Call it the Alabama bias if you will, but it’s hard to argue that Alabama’s two deep offensive line could have started for Tennessee any of the past 5 years dating back to Tiny Richardson and Ja’Wuan James time in the trenches in year one of the Butch Jones era. Tennessee fans might not like to hear that, but it’s the truth, and that’s exactly why Vols fans were excited to hear the update to the SEC transfer rule that paved the way for UT to add graduate transfer Brandon Kennedy to the roster.

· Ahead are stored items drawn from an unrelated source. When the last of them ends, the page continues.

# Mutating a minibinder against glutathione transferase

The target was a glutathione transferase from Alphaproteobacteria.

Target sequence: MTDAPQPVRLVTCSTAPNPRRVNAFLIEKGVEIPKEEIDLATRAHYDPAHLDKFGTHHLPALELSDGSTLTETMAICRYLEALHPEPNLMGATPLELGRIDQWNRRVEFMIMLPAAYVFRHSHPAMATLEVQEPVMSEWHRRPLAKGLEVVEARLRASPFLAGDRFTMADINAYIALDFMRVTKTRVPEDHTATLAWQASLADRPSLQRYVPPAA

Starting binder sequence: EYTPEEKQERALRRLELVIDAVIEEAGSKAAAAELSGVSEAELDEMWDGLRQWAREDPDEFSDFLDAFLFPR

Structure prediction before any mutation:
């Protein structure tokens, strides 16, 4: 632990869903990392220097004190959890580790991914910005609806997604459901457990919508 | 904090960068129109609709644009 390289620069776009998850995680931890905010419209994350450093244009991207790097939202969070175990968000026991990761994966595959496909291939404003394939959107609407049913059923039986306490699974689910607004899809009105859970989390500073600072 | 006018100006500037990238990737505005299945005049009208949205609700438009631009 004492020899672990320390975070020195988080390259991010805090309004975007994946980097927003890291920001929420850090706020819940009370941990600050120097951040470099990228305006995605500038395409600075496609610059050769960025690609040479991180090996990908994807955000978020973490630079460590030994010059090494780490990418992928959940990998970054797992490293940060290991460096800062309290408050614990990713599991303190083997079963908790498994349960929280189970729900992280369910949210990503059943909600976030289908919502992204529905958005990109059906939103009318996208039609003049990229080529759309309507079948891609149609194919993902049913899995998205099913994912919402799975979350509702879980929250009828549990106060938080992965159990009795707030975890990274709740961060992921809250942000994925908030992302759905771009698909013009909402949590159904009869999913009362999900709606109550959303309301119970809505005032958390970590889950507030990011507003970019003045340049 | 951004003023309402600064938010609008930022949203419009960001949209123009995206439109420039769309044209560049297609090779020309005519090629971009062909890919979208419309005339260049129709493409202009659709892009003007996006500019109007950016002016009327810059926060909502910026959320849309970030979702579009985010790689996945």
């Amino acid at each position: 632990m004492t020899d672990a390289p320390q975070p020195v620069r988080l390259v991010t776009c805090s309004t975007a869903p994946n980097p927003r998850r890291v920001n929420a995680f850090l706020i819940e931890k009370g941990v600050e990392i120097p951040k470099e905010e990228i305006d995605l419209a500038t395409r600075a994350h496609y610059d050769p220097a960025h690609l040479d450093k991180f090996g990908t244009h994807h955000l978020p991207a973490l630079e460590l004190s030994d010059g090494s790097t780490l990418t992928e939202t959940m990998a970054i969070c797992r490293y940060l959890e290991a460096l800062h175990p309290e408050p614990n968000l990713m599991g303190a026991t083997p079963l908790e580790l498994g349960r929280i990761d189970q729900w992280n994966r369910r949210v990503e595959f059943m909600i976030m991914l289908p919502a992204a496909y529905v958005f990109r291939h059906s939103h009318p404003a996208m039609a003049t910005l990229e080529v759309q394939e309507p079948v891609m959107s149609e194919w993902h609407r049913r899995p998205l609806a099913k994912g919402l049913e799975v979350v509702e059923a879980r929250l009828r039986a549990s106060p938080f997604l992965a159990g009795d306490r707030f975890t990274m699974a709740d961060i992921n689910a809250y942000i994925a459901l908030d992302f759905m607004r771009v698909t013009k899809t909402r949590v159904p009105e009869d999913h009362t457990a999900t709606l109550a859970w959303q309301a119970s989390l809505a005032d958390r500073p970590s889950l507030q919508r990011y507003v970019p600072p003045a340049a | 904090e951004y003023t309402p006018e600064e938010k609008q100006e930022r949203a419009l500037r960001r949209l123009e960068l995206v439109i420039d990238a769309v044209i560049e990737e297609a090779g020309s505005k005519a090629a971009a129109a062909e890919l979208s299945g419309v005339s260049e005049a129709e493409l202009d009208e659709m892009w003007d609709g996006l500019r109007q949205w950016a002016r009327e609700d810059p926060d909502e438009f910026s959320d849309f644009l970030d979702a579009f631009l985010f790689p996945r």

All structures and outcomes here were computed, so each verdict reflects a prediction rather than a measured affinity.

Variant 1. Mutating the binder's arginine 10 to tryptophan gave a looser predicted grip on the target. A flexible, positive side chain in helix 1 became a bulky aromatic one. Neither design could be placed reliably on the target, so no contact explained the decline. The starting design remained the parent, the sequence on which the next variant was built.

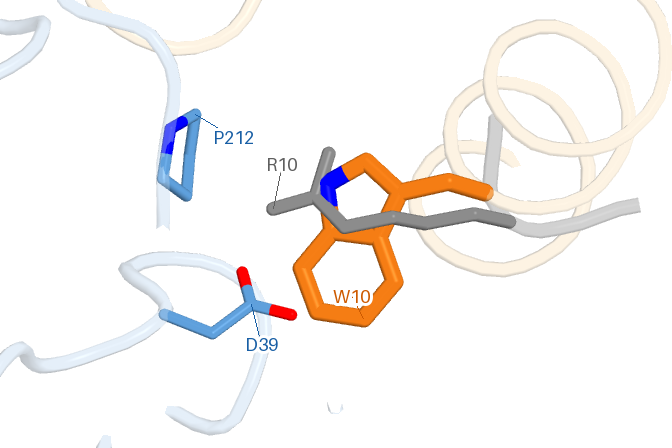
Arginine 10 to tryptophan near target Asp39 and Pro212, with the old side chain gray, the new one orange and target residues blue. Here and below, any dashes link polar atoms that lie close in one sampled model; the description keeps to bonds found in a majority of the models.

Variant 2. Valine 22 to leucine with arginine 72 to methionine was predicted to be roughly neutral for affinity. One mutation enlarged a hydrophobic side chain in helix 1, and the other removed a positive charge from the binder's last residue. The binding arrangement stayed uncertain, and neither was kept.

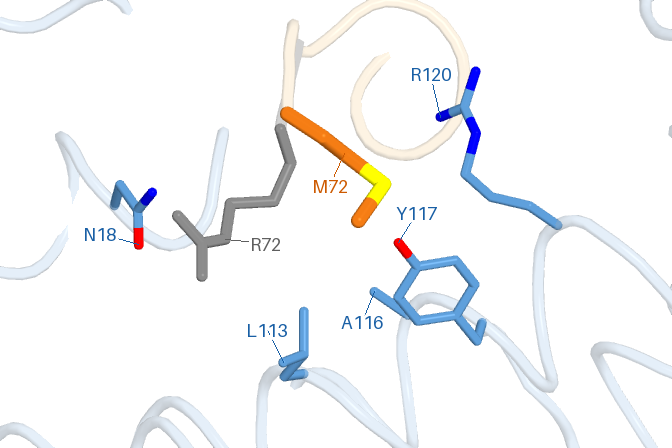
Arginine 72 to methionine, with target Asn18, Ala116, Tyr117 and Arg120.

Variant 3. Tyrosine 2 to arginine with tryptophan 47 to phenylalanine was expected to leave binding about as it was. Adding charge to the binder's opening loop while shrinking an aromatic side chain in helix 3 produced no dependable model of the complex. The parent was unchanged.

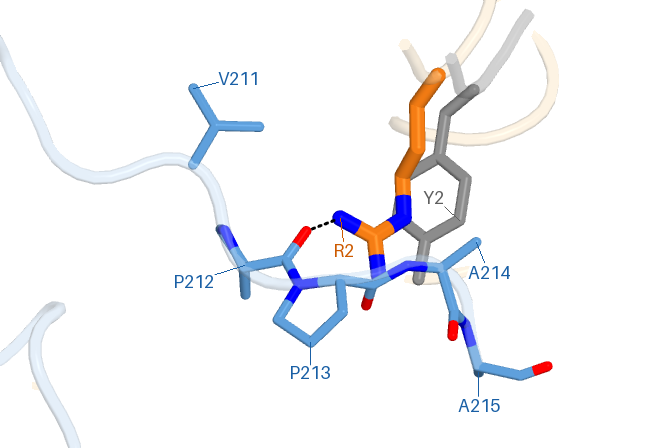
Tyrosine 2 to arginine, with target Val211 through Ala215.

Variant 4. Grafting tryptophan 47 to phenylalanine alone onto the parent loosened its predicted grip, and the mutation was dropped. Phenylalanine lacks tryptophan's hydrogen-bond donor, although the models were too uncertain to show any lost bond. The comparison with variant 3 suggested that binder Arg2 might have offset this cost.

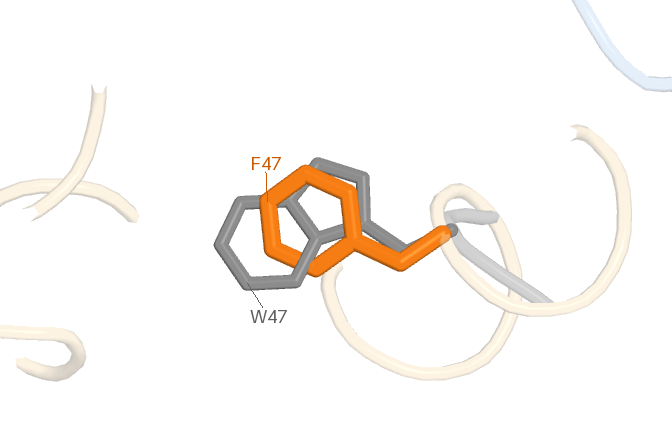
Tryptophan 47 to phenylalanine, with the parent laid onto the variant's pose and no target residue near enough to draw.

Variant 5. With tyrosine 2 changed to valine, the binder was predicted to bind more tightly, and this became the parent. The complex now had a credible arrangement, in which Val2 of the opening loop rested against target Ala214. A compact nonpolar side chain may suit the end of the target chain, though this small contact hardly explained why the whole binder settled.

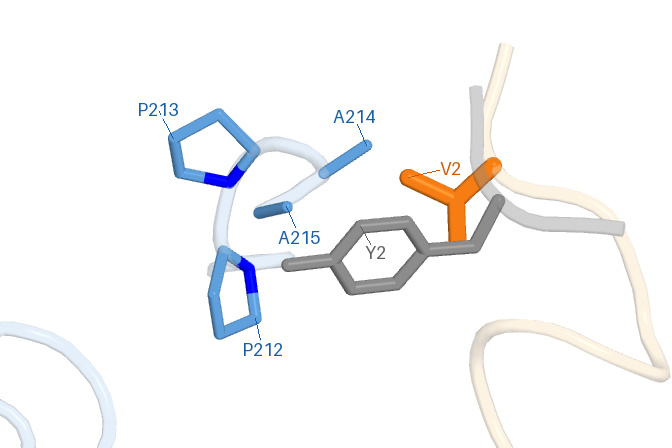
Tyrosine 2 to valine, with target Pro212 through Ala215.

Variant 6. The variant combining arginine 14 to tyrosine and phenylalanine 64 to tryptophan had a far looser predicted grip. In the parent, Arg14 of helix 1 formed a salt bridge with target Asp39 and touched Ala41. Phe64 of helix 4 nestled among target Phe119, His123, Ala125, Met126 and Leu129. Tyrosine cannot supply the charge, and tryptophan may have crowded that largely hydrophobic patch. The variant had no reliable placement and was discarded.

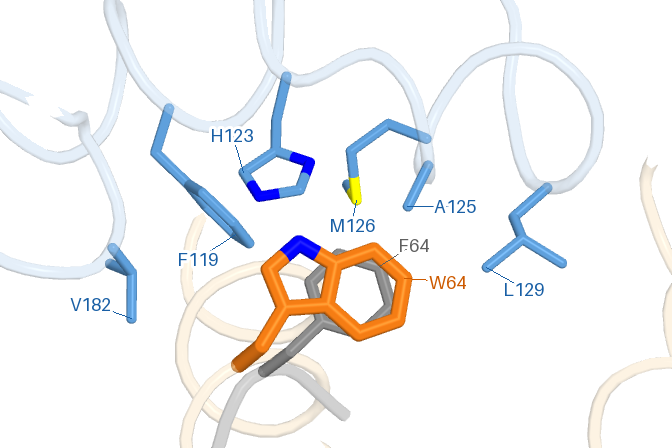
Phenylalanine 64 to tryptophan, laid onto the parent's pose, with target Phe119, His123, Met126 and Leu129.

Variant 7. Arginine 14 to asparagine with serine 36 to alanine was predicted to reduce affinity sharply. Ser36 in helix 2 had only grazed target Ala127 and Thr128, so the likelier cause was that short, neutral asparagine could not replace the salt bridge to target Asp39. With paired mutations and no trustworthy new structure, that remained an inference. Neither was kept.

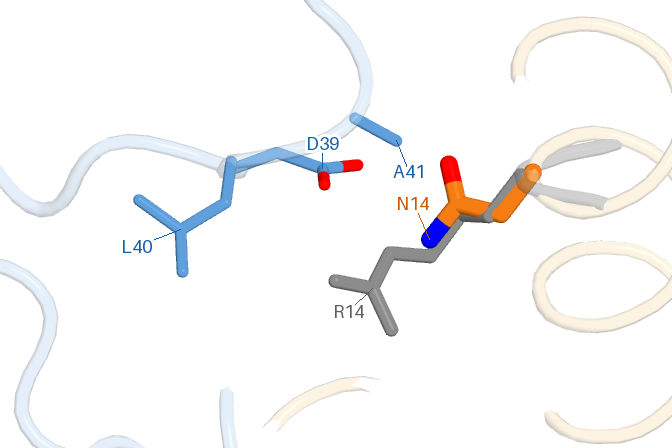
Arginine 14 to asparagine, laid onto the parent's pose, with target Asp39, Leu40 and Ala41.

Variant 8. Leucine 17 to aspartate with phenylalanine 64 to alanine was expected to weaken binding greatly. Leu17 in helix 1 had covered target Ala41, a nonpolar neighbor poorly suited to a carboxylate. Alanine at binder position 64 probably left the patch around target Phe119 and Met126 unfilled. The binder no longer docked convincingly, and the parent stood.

SEC football starts in the trenches and offensive line woes have plagued the Vols for many years. Now, fans are hoping that the addition of Kennedy and the return of injured talent such as Chance Hall and Trey Smith can open up some lanes for London and Chandler and keep the quarterback off the grass. Kennedy may be the safest bet to be a day one starter of all the transfers Pruitt has added to bulk up his team. His teammates have shared that few newcomers have transitioned as well as the Alabama transfer during fall camp, and the offensive linemen seem excited to have a championship caliber player to feed off of.

1. Alontae Taylor

Many fans will argue that this spot should have gone to Keller Chryst. If it turns out that Chryst proves to be the difference between 5-7 and 7-5, he very well may deserve this spot. However, with the quarterback competition being so close even as we approach game week, Tennessee will likely give the nod to the quarterback with the most remaining eligibility and upside for the future.

The number one spot goes to arguably the best athlete we have seen from the newcomers in this group. Cornerback was a known position of need when Pruitt walked on the job. Judging from his performance in the fall camp scrimmages, Alontae Taylor may have been just what the doctor ordered. He has a nose for the ball, and that showed when he intercepted both of the favorites to land the starting quarterback job in the open practice to start camp. He has good top end speed and has the quickness to break on balls in the air. This makes him a strong contender to be a starter against West Virginia.

Taylor may have deserved a spot on this list based solely upon how desperate the Vols were in the defensive backfield. Add to this fact that Jeremy Pruitt is known for developing top talent at this position and one can see why he made the top of this list. Taylor may have seen himself playing wide receiver at UT, but if Jalen Ramsey is right about Pruitt’s ability to craft elite cornerbacks, this may be the perfect opportunity for him to use his athletic ability to make an impact at the next level.